Google App Engine: How do you count query results given an offset?

I'm implementing pagination on sorted models and, as it stands, my queries are fetching way too much data. The way I display the links to the pages is similar to Google: the current page is highlighted and there is a surrounding "padding" of pages that you can navigate to. For instance, if there are 20 pages, the padding is 5, and you're on page 10, the page links would look like this:

... 5 6 7 8 9 [10] 11 12 13 14 15 ...

The thing is, I need to calculate the number of pages AFTER the current page in order to know how many page links past the current page should be shown. To do this, I sum the number of items I would need for the padding pages, plus the current page, plus one (to know whether to show the "..."), and then fetch these results. This results in a massive query of results that, ultimately, I only need a small subset of.

Google App Engine's api provides a count() function that returns the number of results a query fetches. However, it does not allow me to specify an offset.

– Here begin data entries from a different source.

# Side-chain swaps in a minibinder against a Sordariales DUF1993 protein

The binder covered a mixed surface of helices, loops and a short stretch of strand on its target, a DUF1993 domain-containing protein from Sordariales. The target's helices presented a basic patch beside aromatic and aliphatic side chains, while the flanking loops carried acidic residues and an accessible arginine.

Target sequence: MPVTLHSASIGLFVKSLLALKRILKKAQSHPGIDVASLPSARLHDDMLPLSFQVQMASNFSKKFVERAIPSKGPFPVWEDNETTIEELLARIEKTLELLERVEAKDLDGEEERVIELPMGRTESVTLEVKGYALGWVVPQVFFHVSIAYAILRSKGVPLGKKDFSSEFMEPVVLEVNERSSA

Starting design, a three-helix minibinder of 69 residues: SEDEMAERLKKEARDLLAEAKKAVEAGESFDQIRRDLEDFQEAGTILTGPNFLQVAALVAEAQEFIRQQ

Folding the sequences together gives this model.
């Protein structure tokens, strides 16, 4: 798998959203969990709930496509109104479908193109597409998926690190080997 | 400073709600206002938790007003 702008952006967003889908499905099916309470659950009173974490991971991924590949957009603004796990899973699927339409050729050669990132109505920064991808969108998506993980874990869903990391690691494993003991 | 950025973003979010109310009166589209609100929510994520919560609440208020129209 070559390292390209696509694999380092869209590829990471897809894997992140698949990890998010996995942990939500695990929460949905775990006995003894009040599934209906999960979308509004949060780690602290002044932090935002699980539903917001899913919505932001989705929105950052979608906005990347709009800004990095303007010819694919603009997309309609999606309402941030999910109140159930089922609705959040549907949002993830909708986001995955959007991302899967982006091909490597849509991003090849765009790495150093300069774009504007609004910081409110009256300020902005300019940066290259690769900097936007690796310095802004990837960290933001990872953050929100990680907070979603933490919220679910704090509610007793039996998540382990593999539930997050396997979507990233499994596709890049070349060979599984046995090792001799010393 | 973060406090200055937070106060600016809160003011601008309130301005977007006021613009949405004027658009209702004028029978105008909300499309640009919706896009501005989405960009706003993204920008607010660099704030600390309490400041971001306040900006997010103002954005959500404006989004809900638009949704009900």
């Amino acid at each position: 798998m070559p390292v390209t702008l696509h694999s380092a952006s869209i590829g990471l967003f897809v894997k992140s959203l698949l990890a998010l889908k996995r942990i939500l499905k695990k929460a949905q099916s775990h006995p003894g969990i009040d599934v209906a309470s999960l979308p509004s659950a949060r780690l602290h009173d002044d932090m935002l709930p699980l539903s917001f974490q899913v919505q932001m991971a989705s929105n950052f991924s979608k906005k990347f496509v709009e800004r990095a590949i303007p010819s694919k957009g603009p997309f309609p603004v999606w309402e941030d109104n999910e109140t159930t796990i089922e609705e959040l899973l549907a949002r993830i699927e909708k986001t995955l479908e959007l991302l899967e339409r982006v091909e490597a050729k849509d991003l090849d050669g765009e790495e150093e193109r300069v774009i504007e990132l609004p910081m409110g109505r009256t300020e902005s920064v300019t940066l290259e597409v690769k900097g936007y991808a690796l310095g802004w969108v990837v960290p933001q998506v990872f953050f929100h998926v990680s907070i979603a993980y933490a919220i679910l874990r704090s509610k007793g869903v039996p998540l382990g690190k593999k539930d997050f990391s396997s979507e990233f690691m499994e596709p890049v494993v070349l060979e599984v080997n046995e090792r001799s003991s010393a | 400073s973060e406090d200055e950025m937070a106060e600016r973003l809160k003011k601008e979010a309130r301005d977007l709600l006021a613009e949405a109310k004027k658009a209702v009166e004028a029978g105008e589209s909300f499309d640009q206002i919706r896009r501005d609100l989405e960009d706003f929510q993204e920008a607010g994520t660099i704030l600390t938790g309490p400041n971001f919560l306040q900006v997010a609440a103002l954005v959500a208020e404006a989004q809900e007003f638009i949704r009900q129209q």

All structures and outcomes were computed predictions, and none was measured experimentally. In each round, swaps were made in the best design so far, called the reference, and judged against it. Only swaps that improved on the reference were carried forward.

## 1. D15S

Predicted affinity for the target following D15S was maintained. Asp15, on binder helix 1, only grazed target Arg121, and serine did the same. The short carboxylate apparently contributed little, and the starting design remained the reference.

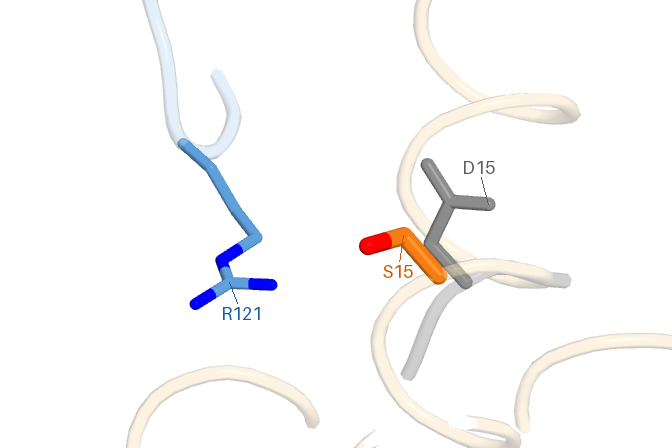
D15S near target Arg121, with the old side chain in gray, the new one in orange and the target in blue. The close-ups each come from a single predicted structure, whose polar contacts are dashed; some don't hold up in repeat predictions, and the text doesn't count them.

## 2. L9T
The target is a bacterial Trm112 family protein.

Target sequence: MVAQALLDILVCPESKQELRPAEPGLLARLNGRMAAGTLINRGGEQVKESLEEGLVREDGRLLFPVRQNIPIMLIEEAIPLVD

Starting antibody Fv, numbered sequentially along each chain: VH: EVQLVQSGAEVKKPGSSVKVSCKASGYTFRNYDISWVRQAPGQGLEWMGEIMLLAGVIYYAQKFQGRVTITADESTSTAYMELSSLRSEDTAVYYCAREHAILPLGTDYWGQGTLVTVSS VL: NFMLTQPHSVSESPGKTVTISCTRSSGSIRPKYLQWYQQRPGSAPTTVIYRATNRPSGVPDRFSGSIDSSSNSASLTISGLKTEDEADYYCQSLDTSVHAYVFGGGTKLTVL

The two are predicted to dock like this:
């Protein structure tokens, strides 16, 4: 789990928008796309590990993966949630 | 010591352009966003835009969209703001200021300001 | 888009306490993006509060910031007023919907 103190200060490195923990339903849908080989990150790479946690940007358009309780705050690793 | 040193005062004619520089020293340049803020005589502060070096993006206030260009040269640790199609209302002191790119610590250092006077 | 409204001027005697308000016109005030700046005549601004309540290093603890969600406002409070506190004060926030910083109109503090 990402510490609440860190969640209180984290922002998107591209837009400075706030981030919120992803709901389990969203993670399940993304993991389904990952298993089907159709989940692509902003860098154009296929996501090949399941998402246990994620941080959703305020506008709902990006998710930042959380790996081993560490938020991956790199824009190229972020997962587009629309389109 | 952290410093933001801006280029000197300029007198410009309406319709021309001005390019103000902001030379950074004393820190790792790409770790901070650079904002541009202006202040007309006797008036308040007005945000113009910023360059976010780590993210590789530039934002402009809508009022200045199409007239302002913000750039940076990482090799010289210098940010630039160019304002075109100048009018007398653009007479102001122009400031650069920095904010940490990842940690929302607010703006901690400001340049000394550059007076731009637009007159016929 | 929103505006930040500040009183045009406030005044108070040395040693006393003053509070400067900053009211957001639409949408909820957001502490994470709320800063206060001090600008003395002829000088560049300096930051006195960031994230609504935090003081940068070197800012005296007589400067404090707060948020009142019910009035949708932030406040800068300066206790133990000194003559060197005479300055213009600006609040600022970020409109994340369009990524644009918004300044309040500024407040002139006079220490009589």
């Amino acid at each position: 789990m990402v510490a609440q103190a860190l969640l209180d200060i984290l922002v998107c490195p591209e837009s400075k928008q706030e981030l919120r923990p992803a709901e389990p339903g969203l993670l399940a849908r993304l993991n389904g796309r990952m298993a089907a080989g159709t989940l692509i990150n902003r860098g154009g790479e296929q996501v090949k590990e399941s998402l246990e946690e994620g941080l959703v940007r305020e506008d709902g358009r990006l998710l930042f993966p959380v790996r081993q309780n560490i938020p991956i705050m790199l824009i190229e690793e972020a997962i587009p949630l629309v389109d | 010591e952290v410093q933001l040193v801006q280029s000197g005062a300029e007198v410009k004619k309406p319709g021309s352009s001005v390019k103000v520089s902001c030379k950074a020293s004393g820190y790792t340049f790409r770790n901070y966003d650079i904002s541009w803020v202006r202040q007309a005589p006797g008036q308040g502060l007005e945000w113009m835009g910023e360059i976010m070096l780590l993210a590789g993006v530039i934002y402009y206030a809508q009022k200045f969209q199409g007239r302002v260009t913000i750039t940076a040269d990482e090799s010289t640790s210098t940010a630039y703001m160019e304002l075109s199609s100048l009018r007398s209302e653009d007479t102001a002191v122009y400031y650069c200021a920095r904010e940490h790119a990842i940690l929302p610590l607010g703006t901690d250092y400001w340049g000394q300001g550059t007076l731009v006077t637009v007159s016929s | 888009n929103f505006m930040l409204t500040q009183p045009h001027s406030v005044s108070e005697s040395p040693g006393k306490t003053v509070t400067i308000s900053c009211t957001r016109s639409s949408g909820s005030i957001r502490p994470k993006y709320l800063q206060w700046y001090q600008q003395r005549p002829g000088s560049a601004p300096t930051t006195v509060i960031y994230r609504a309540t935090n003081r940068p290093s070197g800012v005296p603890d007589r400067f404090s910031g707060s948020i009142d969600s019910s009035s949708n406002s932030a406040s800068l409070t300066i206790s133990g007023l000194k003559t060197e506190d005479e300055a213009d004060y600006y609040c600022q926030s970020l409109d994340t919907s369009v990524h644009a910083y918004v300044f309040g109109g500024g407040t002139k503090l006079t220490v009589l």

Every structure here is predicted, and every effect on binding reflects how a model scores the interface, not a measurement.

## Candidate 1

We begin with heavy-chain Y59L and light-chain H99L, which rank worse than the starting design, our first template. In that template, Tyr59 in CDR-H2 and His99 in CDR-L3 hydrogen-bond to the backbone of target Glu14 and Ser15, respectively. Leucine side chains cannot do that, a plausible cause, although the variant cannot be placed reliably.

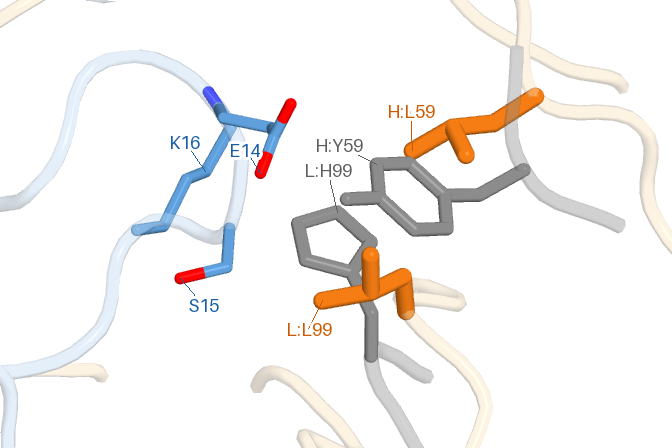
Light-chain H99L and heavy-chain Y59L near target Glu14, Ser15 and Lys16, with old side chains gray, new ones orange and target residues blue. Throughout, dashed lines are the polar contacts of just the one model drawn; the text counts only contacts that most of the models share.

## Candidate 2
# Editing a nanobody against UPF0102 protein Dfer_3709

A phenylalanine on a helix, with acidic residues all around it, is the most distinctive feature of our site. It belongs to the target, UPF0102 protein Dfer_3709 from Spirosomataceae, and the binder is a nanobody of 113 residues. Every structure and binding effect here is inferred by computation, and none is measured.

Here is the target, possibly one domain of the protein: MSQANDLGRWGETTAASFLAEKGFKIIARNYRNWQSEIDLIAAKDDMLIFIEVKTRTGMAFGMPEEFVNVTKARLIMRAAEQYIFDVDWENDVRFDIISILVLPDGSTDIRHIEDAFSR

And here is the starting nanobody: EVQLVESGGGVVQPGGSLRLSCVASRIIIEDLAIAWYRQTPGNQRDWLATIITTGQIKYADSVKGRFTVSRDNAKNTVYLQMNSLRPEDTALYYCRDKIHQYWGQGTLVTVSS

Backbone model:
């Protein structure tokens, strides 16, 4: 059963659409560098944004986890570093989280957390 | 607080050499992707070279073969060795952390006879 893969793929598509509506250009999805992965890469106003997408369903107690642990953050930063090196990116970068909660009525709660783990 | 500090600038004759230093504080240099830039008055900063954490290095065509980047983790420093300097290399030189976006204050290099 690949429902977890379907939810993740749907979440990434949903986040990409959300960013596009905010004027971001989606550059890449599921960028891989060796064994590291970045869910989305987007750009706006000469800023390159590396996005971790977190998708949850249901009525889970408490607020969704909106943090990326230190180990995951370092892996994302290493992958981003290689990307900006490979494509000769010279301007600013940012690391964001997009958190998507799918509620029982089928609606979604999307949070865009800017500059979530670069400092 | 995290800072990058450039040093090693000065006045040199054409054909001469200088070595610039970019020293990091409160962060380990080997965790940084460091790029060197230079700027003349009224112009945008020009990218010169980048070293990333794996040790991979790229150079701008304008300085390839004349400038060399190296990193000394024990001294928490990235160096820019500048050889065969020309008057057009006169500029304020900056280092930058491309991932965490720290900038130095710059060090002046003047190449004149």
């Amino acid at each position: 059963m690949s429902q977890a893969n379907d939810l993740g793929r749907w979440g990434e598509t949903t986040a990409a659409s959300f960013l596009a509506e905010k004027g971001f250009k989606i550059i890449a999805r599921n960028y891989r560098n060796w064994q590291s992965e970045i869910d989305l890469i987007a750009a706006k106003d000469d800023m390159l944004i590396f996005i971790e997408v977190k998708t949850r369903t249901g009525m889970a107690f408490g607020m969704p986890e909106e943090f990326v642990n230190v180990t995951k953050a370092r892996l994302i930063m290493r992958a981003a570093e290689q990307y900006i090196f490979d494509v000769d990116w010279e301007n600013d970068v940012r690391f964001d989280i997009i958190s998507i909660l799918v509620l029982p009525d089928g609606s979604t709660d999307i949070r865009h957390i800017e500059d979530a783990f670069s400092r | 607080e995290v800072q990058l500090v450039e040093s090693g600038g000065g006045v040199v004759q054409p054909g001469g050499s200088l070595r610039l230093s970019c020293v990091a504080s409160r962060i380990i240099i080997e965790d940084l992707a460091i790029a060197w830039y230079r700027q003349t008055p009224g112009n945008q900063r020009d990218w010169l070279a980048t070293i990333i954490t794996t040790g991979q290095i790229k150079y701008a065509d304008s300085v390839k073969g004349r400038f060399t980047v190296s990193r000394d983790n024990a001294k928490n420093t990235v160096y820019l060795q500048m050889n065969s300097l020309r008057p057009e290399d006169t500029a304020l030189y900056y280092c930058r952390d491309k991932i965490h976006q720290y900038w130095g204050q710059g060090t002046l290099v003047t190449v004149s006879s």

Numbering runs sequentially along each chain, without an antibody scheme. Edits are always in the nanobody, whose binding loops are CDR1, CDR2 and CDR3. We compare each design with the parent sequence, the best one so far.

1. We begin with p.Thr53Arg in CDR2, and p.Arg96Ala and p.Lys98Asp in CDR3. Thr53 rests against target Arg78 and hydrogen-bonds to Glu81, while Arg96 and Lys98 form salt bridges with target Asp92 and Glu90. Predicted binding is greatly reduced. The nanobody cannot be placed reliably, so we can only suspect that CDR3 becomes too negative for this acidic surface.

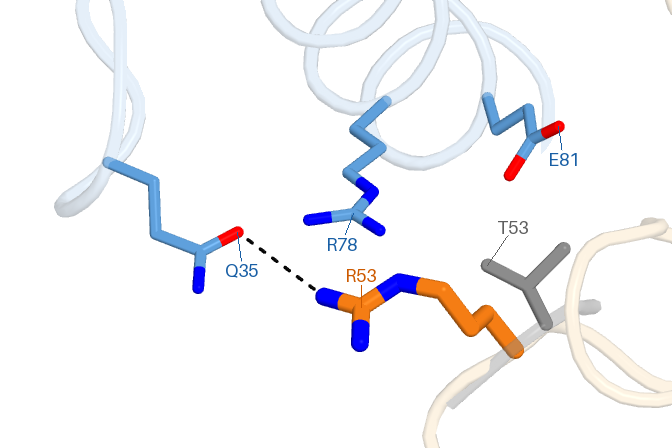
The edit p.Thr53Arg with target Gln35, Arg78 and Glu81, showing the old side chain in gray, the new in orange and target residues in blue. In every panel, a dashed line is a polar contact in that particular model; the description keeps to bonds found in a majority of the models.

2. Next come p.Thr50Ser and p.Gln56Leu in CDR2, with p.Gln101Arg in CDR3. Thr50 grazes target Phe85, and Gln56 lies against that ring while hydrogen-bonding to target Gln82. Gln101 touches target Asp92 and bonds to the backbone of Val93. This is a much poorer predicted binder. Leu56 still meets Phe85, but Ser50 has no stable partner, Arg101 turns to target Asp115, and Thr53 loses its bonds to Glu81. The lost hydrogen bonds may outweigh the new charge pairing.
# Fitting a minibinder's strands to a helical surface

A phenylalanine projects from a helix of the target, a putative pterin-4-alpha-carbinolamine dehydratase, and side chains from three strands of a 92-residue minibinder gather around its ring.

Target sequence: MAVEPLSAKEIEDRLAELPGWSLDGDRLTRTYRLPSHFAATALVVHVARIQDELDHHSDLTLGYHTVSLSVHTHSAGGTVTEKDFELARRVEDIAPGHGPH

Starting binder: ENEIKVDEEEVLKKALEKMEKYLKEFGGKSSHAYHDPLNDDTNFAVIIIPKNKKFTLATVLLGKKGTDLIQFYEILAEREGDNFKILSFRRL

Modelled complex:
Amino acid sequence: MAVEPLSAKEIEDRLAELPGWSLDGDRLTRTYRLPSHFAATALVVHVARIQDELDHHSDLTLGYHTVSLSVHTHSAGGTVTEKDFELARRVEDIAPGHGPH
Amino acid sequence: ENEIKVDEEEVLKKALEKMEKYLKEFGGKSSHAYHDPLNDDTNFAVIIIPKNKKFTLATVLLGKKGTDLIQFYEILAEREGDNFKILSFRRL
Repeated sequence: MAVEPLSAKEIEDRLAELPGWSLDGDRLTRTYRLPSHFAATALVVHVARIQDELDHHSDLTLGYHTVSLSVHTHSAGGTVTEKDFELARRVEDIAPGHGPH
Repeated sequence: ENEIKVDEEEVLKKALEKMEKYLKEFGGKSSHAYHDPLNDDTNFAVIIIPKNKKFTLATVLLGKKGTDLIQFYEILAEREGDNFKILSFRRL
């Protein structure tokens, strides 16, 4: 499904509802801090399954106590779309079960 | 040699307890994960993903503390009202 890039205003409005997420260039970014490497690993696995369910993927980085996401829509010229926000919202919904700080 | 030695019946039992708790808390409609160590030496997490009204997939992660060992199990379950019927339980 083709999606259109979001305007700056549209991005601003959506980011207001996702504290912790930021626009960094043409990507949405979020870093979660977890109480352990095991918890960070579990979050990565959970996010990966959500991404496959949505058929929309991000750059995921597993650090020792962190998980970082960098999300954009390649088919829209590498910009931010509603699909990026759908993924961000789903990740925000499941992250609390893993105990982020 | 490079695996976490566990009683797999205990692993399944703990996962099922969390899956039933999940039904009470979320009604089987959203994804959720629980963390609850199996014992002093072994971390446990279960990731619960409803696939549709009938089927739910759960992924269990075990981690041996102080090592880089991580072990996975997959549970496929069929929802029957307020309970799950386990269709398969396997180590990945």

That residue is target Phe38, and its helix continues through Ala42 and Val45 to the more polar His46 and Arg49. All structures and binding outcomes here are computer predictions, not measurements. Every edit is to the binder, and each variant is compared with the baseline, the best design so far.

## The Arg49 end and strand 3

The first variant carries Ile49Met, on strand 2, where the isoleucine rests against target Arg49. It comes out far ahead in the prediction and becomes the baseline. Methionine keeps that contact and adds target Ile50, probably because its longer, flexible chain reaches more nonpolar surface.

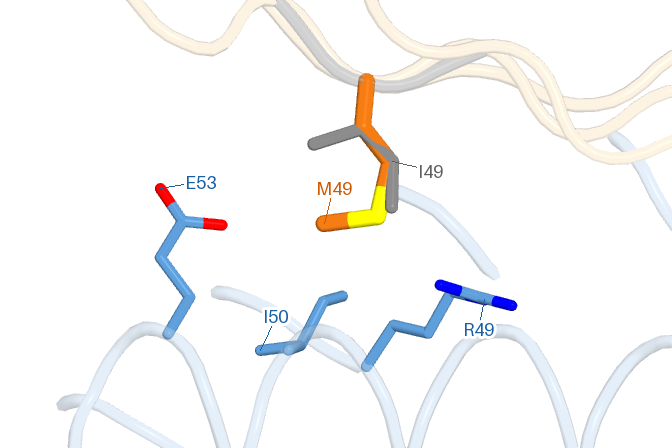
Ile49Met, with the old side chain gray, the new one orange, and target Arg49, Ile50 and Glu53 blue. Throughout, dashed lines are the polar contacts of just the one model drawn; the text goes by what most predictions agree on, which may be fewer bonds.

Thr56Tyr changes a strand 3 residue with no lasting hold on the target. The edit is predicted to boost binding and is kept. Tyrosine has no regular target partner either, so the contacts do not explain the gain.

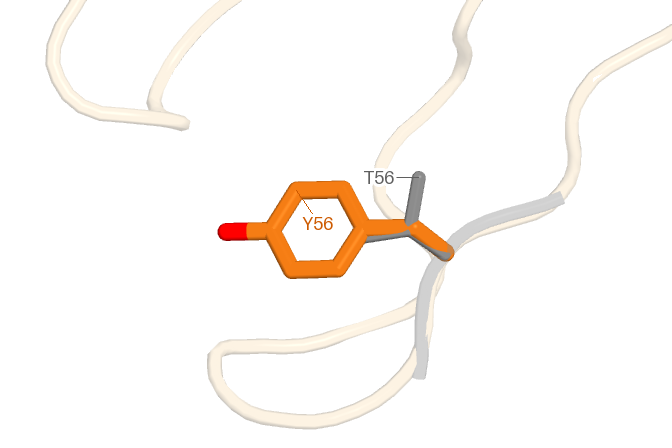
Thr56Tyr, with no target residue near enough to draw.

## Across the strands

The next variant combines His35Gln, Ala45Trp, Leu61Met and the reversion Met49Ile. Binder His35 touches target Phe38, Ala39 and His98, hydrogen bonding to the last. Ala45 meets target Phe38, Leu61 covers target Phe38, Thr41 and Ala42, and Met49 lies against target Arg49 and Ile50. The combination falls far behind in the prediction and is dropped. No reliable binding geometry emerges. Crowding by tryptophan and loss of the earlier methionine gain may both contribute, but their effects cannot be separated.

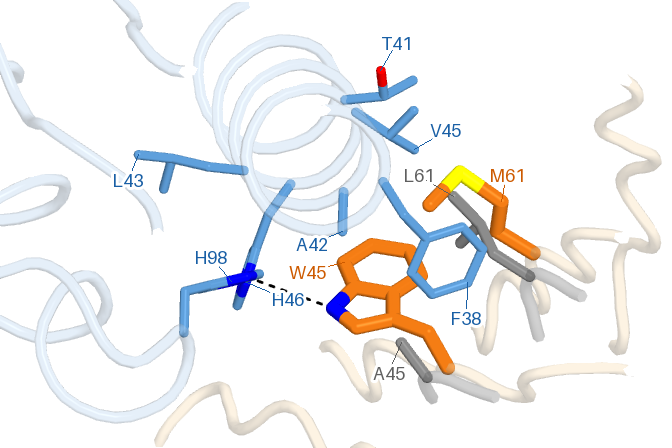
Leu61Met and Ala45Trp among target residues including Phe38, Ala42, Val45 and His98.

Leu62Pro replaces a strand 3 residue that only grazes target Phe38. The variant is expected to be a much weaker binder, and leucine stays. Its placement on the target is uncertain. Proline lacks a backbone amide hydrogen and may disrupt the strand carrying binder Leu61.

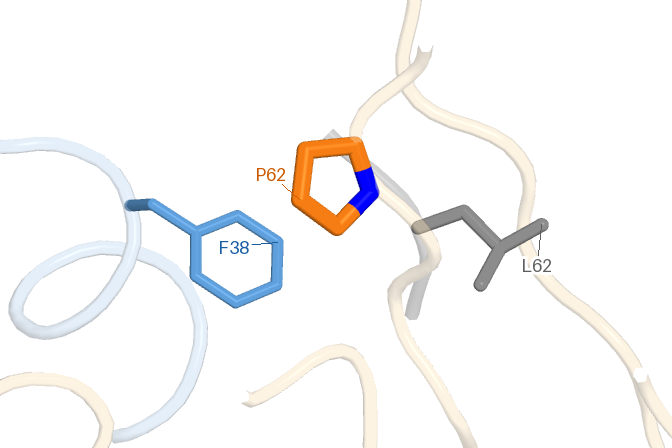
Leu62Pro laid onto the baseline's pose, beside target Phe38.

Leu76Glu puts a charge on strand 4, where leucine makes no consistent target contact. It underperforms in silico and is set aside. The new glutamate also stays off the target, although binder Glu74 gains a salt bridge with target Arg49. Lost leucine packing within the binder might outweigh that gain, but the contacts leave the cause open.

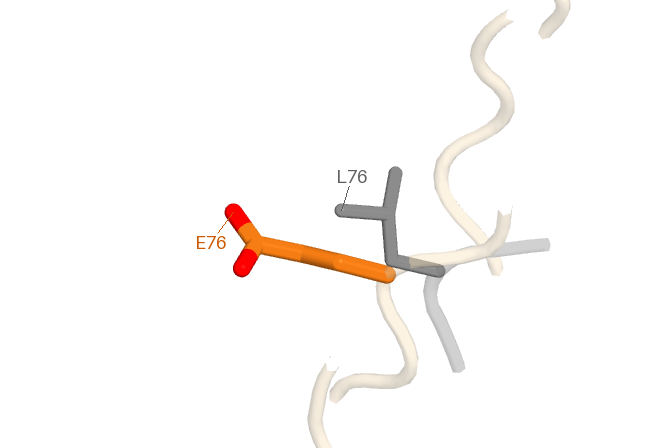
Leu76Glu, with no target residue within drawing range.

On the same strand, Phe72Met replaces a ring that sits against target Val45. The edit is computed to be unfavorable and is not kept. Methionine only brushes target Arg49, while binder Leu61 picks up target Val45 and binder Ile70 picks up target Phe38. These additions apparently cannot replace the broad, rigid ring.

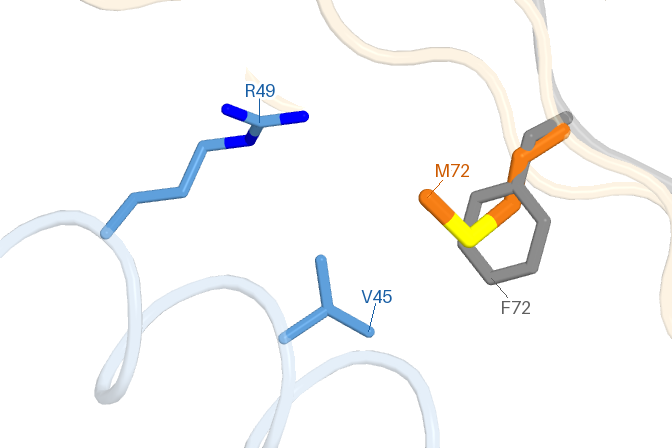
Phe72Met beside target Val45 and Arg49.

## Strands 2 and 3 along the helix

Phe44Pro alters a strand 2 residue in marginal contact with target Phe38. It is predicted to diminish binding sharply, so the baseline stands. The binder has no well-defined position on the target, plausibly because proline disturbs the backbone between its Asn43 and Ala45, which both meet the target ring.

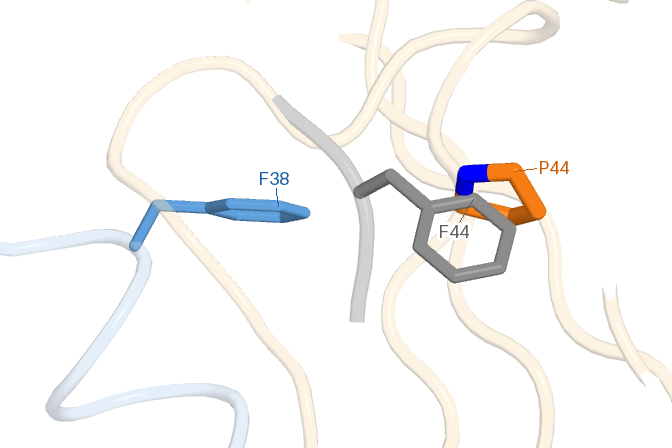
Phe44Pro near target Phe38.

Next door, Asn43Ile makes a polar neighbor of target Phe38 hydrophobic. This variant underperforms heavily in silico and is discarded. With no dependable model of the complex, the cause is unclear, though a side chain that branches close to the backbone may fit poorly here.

How do I work around this problem?

I'm considering fetching the first item on the next page after the current page, then executing count() on another query that sorts on the values of that item, if that makes sense. Am I on the right track or am I missing something completely? I'm relatively new to app engine, so go easy! Thanks :)

UPDATE:

Thank you, Peter.

Cursors are indeed the appropriate approach to use. Here's an example for anyone looking to accomplish the same:

# For example, the following query has 27 results.
book_query = Book.all().filter("name_lowercase < ", "b" )
# Let's fetch 10 books starting at offset 0...
r = book_query.fetch(10, 0)
# This returns a cursor to the book after the last fetched result, index 10
c = book_query.cursor()

# Now let's count the number of results after our fetch, limit 100.
# To use cursors, the query must be exactly the same.
book_query2 = Book.all().filter("name_lowercase < ", "b" ).with_cursor(c) 
book_query2.count(100) # Returns 17

Upvotes: 1

Views: 605

Answers (1)

Peter
Peter

Reputation: 940

I haven't used them yet, but I believe Query Cursors are what you are looking for.